- Task description -
Return only the lines below starting at the line containing "8. With I70L, on" and ending at the line containing "9. A77G, on", both included, exactly as they are and with no pictures.

Collection entries
====
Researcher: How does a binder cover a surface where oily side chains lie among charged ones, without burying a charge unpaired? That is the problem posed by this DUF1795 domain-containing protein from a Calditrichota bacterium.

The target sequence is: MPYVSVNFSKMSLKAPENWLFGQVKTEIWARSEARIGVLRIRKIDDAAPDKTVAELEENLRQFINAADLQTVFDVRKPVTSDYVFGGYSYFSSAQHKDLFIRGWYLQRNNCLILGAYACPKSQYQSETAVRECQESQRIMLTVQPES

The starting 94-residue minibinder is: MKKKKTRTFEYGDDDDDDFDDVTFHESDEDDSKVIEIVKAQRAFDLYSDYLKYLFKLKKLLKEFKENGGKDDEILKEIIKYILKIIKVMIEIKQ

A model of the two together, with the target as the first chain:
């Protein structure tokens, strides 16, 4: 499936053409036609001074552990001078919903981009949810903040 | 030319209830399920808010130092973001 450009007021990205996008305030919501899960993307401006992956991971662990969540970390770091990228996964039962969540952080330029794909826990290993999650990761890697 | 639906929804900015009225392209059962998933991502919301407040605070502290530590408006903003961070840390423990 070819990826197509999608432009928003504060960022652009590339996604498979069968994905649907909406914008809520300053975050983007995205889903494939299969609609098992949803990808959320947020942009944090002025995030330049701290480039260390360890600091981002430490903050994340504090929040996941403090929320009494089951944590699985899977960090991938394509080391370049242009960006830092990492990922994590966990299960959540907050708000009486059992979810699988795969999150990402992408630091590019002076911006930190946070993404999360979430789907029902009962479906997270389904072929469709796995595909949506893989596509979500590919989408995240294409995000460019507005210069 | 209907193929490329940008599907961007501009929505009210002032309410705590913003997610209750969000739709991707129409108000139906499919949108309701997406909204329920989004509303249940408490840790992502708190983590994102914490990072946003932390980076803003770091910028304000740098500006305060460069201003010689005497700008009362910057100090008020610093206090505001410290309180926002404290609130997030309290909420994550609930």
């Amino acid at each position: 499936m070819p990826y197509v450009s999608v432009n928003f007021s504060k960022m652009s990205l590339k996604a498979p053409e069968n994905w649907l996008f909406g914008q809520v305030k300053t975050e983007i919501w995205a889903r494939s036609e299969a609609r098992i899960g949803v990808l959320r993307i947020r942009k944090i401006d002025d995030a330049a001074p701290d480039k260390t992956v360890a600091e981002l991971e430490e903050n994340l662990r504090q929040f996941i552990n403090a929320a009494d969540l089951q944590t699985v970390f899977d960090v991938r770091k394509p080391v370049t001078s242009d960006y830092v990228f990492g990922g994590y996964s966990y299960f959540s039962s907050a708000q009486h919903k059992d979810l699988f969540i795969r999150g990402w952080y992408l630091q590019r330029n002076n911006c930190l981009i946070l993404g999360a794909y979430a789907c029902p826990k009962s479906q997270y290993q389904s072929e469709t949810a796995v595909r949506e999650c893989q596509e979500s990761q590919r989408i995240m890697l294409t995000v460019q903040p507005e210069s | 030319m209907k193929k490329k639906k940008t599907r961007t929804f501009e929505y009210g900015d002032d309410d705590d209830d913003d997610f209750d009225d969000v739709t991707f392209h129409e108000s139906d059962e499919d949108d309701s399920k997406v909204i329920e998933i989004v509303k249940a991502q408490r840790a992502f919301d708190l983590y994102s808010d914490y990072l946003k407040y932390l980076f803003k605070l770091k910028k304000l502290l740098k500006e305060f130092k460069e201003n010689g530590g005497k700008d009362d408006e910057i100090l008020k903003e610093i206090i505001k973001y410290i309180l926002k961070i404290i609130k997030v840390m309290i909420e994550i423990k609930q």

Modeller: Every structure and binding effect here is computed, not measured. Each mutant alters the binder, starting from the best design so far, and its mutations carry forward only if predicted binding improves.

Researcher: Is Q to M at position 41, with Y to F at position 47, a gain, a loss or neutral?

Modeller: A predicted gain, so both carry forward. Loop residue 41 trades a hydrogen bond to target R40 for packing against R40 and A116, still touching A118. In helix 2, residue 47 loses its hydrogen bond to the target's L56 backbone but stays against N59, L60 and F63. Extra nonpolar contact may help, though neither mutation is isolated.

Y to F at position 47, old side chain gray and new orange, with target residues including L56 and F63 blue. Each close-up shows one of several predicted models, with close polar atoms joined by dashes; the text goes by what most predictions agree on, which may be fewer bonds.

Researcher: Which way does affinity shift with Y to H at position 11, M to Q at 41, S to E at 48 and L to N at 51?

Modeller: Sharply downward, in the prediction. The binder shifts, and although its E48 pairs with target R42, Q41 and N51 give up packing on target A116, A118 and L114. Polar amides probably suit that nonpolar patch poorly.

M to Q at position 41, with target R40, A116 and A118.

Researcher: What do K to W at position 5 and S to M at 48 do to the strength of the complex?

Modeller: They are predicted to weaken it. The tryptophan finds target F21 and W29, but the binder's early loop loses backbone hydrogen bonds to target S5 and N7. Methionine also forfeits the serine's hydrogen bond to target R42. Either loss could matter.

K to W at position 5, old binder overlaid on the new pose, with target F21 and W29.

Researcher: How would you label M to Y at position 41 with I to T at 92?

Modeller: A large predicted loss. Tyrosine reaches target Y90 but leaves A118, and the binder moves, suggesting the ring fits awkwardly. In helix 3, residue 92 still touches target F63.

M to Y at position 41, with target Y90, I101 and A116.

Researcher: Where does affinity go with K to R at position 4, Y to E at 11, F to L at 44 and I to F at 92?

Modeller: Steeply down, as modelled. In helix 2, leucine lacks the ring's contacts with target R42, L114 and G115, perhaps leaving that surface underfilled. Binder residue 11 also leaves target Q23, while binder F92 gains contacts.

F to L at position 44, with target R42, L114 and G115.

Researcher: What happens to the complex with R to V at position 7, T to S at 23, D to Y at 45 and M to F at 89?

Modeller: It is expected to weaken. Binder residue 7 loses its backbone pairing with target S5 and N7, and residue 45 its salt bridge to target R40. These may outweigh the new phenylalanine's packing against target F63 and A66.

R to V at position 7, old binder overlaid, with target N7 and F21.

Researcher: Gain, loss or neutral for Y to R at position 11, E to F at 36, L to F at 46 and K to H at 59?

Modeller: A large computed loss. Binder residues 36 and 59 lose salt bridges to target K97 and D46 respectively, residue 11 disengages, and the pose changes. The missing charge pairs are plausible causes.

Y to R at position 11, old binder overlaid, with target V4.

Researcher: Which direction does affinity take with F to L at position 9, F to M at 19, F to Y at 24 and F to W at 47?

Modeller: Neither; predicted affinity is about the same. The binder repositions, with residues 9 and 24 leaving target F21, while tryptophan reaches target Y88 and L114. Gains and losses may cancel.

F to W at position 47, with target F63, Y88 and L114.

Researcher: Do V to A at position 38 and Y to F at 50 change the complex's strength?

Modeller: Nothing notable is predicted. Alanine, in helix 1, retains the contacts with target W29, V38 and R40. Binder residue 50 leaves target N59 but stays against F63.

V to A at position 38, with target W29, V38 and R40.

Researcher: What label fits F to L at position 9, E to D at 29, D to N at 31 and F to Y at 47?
====
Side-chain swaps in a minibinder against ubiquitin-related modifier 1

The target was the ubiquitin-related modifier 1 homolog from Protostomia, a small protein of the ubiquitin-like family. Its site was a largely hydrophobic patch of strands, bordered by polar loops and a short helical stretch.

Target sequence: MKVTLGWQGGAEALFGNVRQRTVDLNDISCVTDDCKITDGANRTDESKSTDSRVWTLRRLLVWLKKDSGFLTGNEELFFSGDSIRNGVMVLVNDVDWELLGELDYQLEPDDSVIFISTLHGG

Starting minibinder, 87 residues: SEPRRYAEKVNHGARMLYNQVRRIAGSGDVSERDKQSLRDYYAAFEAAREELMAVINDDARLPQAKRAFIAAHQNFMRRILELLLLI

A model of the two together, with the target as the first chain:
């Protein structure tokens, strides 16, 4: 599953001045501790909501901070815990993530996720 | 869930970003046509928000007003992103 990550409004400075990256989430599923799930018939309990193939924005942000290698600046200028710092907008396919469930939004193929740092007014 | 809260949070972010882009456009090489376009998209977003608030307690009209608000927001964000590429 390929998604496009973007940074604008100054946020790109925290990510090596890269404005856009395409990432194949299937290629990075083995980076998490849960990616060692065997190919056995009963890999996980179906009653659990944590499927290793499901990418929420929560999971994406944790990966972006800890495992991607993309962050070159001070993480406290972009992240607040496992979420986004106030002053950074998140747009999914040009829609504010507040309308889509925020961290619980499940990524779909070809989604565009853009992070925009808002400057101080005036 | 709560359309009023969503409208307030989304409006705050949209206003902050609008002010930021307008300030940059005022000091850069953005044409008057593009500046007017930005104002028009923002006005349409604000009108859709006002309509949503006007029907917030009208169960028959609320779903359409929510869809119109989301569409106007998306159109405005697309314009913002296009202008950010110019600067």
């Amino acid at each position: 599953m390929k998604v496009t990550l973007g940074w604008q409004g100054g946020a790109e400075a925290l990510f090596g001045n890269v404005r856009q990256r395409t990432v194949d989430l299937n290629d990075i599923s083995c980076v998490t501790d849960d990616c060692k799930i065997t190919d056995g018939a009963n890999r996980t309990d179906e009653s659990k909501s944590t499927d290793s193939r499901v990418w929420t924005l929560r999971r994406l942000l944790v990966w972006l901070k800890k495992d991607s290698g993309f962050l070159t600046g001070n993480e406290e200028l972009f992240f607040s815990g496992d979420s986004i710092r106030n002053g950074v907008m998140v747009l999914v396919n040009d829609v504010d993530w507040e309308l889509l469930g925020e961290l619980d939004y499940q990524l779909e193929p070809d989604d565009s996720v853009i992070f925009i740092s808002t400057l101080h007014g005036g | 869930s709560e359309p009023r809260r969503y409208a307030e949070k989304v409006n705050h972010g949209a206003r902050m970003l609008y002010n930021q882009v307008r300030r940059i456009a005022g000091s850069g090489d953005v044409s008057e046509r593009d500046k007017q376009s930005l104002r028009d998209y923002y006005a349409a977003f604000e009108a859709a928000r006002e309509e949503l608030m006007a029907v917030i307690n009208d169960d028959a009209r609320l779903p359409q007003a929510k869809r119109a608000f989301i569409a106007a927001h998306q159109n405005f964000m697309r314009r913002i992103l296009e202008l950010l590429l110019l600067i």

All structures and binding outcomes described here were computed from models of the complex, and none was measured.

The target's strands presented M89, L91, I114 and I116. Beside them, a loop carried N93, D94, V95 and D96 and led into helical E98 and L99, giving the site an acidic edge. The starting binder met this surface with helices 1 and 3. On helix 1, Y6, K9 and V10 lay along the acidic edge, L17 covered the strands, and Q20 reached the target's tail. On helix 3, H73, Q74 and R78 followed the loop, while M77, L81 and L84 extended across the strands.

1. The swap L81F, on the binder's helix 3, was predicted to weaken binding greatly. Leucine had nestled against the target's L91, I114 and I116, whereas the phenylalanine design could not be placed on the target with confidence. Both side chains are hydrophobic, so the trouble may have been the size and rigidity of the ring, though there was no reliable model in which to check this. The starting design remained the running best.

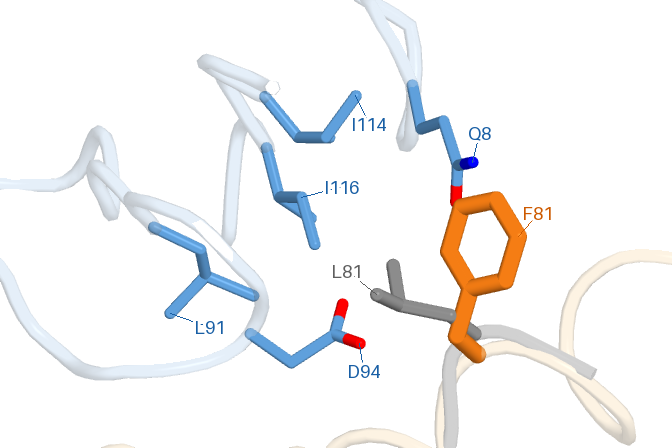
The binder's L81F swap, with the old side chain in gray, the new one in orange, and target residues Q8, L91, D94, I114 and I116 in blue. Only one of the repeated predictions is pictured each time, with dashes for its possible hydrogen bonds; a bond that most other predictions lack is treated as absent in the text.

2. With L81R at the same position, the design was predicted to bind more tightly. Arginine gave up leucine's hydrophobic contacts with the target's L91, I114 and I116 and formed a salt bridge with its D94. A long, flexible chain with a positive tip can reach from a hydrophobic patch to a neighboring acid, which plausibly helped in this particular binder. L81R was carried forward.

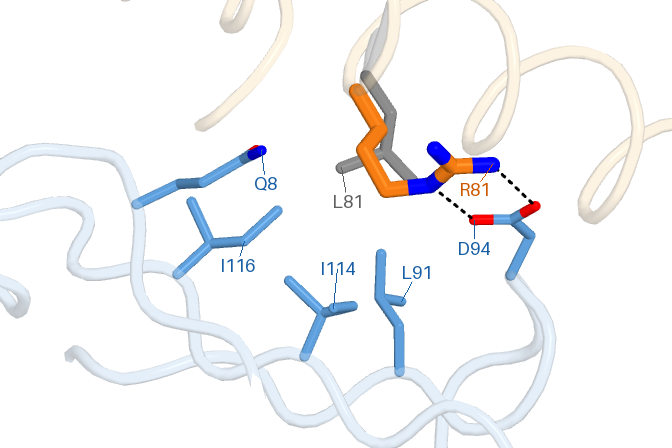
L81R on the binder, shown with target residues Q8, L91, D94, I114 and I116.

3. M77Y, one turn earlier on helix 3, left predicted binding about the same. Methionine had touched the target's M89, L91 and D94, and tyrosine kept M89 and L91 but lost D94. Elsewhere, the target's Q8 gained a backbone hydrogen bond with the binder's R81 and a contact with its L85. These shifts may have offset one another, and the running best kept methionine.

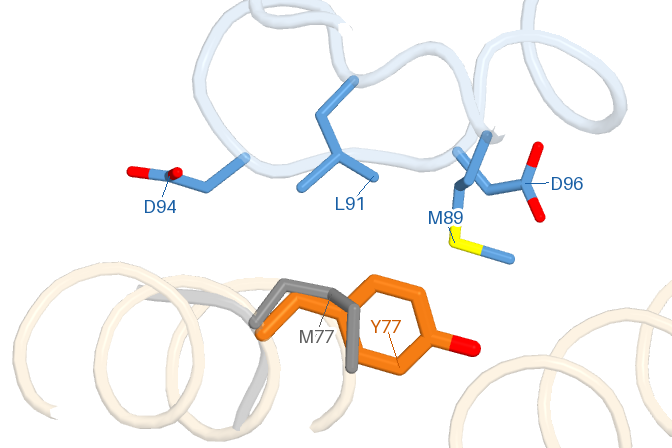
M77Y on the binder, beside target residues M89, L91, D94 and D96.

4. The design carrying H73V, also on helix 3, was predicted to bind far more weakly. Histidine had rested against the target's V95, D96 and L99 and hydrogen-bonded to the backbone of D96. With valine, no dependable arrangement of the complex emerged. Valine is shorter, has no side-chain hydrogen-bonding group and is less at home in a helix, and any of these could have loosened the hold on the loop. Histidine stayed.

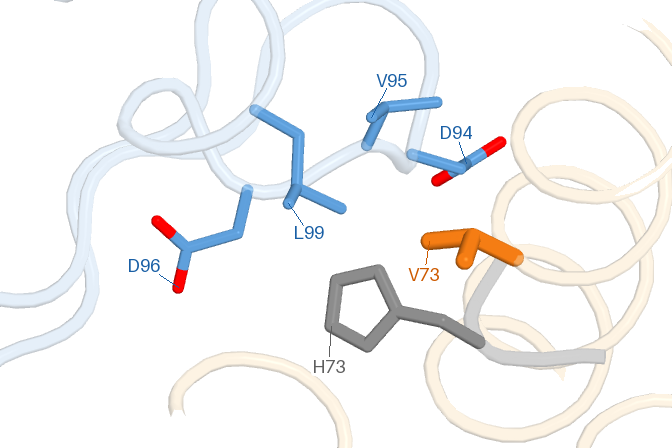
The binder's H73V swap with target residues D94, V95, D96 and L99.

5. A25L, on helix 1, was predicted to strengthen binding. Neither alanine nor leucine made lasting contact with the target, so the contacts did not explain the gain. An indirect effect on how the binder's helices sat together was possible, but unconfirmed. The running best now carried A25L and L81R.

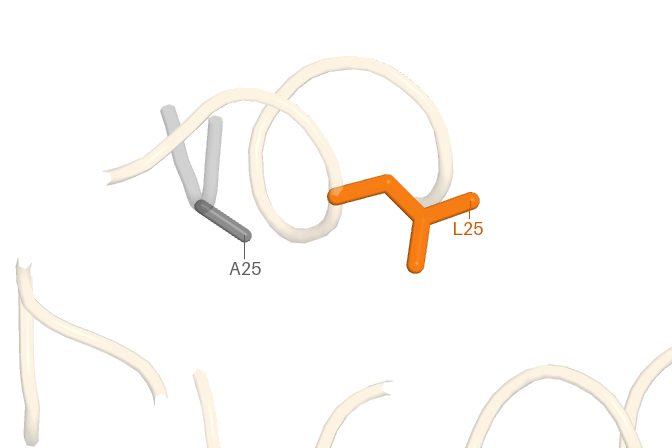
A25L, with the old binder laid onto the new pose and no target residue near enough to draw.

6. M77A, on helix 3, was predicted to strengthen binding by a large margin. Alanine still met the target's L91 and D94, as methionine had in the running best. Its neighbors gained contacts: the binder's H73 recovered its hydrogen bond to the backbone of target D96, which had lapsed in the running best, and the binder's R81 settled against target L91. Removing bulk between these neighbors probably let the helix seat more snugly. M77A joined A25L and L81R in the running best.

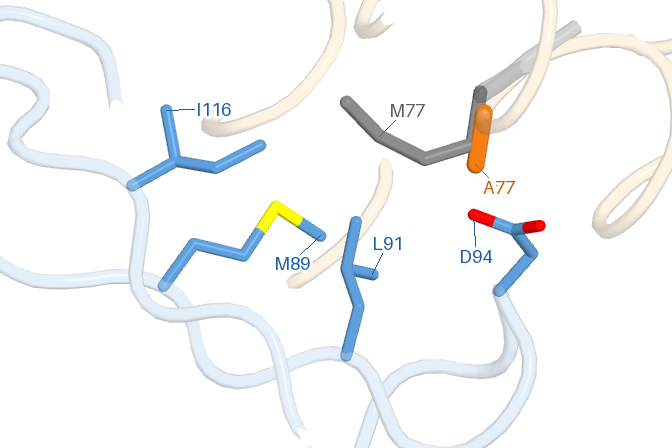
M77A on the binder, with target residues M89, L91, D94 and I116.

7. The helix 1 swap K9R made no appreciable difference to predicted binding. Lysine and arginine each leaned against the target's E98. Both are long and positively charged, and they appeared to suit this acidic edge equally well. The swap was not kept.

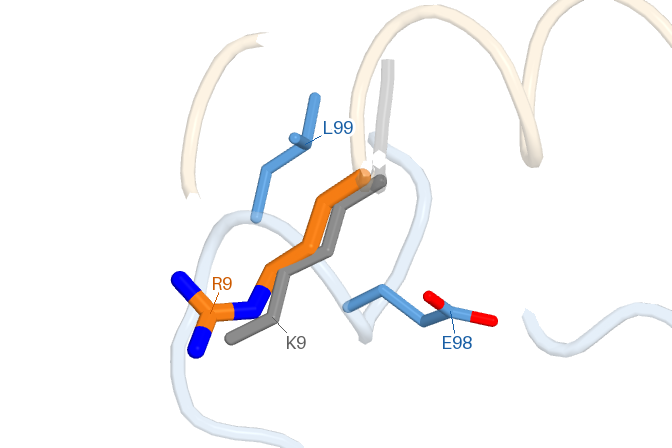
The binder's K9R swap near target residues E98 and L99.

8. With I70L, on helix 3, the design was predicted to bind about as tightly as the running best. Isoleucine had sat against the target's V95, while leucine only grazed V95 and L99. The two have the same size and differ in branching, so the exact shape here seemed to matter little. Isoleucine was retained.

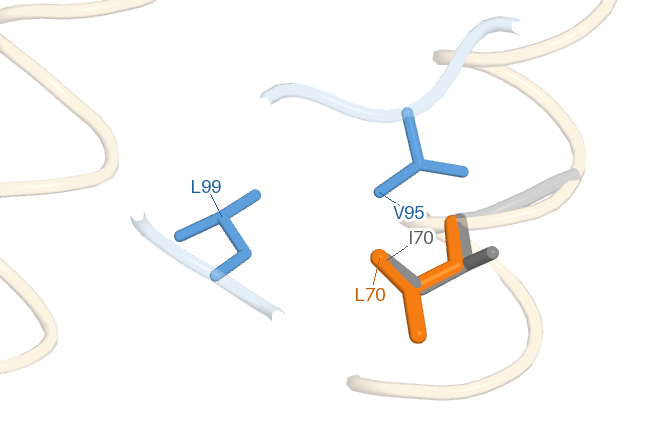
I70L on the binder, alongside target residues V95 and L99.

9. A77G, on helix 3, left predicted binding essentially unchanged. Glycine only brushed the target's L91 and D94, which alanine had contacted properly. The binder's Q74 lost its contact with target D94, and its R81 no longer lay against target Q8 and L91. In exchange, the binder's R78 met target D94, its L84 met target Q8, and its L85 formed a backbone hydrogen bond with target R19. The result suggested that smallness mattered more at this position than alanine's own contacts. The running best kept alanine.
====
- Result of the task -
8. With I70L, on helix 3, the design was predicted to bind about as tightly as the running best. Isoleucine had sat against the target's V95, while leucine only grazed V95 and L99. The two have the same size and differ in branching, so the exact shape here seemed to matter little. Isoleucine was retained.

I70L on the binder, alongside target residues V95 and L99.

9. A77G, on helix 3, left predicted binding essentially unchanged. Glycine only brushed the target's L91 and D94, which alanine had contacted properly. The binder's Q74 lost its contact with target D94, and its R81 no longer lay against target Q8 and L91. In exchange, the binder's R78 met target D94, its L84 met target Q8, and its L85 formed a backbone hydrogen bond with target R19. The result suggested that smallness mattered more at this position than alanine's own contacts. The running best kept alanine.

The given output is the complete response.